The col was named in Latin Collis Rotae (literally Col of the Wheel), the same meaning of its present-day French name, Col de la Roue. On the official Italian maps at the beginning of the 20th century was added a "h" to an old name of the col, Colle della Rô, turning it in Colle della Rhô. Later on, the circumflex accent was lost, ending up in Colle della Rho, the present-day most common Italian name of the col. However, on some editions of the Italian official maps of IGM[1] and on the technical map adopted by the Regione Piemonte[2] the circumflex accent still appears.
The Colle della Rho, during antiquity, was one of the most frequented connections between Susa Valley and Maurienne; close to it some Roman coins have been found.

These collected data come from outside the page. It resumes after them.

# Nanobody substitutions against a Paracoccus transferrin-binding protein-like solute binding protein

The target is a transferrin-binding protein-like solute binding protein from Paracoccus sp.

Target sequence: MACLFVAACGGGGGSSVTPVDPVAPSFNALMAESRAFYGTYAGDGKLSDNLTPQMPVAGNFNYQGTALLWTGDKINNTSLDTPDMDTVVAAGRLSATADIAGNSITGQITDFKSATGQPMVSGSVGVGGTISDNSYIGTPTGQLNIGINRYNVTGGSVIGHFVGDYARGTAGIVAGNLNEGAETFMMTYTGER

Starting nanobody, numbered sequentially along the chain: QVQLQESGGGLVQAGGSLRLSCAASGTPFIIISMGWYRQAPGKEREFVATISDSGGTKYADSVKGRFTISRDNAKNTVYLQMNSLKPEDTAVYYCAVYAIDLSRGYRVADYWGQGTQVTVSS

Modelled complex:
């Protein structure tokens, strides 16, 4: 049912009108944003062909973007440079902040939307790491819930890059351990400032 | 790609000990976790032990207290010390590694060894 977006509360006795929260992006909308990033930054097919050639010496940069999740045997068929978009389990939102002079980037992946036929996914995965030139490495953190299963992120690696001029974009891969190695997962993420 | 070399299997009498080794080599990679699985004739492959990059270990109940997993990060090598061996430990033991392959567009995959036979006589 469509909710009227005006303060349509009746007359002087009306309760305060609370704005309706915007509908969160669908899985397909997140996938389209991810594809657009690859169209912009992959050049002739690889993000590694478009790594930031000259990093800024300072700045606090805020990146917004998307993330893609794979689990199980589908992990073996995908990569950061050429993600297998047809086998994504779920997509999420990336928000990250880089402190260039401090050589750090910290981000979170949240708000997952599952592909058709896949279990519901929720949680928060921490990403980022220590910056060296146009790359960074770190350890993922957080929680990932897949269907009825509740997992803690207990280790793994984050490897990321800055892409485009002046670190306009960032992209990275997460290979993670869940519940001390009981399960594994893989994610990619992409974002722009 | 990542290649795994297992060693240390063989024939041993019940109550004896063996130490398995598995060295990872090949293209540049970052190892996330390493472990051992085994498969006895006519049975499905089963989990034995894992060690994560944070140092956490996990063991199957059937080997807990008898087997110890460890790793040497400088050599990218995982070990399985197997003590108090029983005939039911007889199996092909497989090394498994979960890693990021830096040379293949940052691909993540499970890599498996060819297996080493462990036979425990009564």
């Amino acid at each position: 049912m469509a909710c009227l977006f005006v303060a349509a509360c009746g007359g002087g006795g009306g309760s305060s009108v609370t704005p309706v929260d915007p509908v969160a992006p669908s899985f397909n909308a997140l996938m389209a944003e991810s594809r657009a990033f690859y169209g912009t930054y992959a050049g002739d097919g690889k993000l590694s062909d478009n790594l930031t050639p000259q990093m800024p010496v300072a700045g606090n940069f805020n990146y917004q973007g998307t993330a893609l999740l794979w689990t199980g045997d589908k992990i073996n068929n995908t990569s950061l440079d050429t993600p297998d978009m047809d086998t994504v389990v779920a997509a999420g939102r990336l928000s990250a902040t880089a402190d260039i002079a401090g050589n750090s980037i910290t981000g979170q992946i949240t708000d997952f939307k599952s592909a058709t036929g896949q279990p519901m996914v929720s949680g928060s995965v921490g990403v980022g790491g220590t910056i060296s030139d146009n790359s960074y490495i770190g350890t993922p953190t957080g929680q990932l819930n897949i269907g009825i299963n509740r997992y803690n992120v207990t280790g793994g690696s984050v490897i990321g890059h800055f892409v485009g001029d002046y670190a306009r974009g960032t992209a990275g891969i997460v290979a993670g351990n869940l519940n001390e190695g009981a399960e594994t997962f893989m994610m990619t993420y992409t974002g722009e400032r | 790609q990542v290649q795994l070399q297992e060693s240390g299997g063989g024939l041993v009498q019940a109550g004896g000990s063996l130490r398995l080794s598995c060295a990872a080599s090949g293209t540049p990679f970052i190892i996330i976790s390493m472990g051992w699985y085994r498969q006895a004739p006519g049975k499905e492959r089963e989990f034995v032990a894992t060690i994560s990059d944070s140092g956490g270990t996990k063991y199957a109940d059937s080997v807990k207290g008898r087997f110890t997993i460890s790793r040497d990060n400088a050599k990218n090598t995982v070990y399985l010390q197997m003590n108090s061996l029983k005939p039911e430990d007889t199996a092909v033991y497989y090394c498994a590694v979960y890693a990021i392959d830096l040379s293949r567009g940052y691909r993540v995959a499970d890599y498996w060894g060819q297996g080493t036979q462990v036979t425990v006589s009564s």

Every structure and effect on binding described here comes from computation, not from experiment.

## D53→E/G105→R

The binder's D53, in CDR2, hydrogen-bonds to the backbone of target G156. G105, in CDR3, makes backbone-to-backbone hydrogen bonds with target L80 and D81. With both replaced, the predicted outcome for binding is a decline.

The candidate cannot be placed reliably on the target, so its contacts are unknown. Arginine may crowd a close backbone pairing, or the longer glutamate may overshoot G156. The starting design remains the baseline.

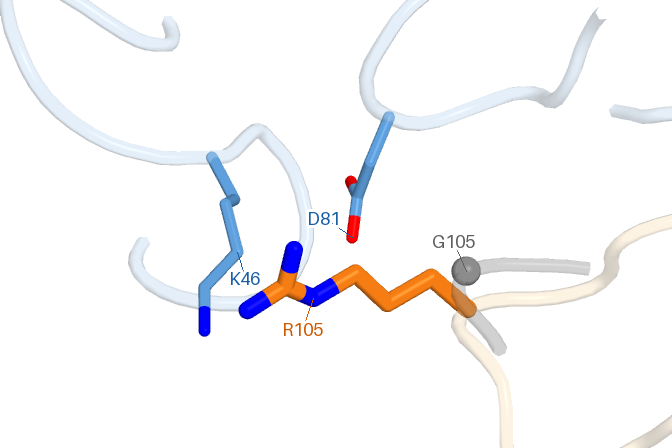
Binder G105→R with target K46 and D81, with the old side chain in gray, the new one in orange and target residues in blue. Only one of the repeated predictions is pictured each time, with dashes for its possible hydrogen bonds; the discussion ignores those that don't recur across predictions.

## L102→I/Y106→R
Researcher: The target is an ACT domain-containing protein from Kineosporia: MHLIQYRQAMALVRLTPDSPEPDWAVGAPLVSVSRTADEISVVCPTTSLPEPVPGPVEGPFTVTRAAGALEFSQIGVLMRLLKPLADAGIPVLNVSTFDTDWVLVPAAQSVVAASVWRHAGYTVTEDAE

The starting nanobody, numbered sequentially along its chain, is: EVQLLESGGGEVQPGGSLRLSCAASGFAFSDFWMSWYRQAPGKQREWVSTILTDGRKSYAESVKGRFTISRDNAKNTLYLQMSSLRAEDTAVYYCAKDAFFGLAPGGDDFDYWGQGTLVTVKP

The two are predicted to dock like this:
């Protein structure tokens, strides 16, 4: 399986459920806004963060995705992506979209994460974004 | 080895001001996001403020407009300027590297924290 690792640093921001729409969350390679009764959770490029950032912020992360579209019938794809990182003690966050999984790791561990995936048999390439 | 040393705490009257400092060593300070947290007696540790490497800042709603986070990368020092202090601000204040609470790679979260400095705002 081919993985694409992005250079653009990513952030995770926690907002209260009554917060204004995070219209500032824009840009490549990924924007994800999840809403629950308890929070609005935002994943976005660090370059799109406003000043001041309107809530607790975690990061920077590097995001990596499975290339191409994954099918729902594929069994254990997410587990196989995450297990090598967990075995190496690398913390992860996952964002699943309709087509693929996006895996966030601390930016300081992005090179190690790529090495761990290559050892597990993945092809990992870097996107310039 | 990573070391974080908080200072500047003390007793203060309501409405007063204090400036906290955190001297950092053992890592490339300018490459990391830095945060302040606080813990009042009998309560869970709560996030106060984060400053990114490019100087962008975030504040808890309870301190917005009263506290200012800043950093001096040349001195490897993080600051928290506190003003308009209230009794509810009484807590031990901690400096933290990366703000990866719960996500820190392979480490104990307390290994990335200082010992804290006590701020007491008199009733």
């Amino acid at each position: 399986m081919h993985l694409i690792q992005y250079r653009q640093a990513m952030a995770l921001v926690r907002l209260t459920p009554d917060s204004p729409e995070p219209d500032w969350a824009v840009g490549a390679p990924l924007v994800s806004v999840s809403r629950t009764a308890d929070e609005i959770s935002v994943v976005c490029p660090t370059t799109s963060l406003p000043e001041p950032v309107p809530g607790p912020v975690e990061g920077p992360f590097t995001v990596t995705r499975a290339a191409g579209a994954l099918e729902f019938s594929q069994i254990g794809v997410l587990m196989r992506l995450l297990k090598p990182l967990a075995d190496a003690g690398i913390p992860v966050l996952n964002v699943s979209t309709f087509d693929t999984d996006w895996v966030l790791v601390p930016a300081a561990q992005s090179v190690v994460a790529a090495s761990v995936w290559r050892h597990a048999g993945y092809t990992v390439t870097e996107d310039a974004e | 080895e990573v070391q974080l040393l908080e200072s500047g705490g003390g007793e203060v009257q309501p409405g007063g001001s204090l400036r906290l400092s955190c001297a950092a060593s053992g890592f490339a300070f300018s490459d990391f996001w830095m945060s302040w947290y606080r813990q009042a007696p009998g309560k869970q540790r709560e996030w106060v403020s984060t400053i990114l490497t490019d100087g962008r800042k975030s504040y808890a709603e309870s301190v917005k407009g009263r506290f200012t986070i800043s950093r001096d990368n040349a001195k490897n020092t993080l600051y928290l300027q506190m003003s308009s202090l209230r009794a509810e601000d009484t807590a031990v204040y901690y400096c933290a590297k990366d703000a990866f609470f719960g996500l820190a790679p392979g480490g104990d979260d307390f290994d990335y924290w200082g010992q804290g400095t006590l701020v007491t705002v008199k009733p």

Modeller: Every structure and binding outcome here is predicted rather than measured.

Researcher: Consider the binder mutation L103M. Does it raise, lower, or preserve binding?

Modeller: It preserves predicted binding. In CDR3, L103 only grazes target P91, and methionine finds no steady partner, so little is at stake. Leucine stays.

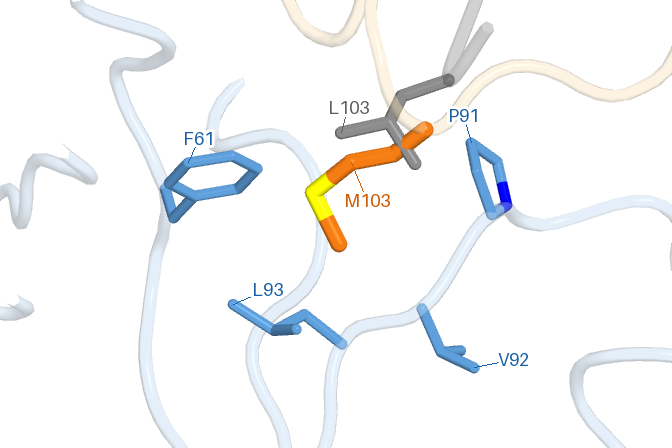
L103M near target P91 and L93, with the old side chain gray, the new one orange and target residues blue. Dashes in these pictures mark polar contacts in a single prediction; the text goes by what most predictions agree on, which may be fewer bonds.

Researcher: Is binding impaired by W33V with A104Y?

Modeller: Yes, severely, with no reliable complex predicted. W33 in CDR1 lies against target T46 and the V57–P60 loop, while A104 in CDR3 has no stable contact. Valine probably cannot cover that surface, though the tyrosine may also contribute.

From the Middle Ages on, several battles and skirmish occurred on the pass, which was located at first on the border between Dauphiné and Savoy (up to the Peace of Utrecht, 1713) and later, from 1860 on, between France and Italy.[3] The last fights near the col were connected to the Italian invasion of France (June 1940).[4]
The pass is located on the border between France and Italy. It connects, from South to North, Bardonecchia (Italy) to Modane (France). It consists in a wide saddle between the Gran Bagna (3,083 m, SW of the pass) and the Roc de Jany (2,657 m, East), a satellite summit of the Punta Nera (3,047 m).
The path over the mountain pass is not paved. It can be reached by mountain bike.[5]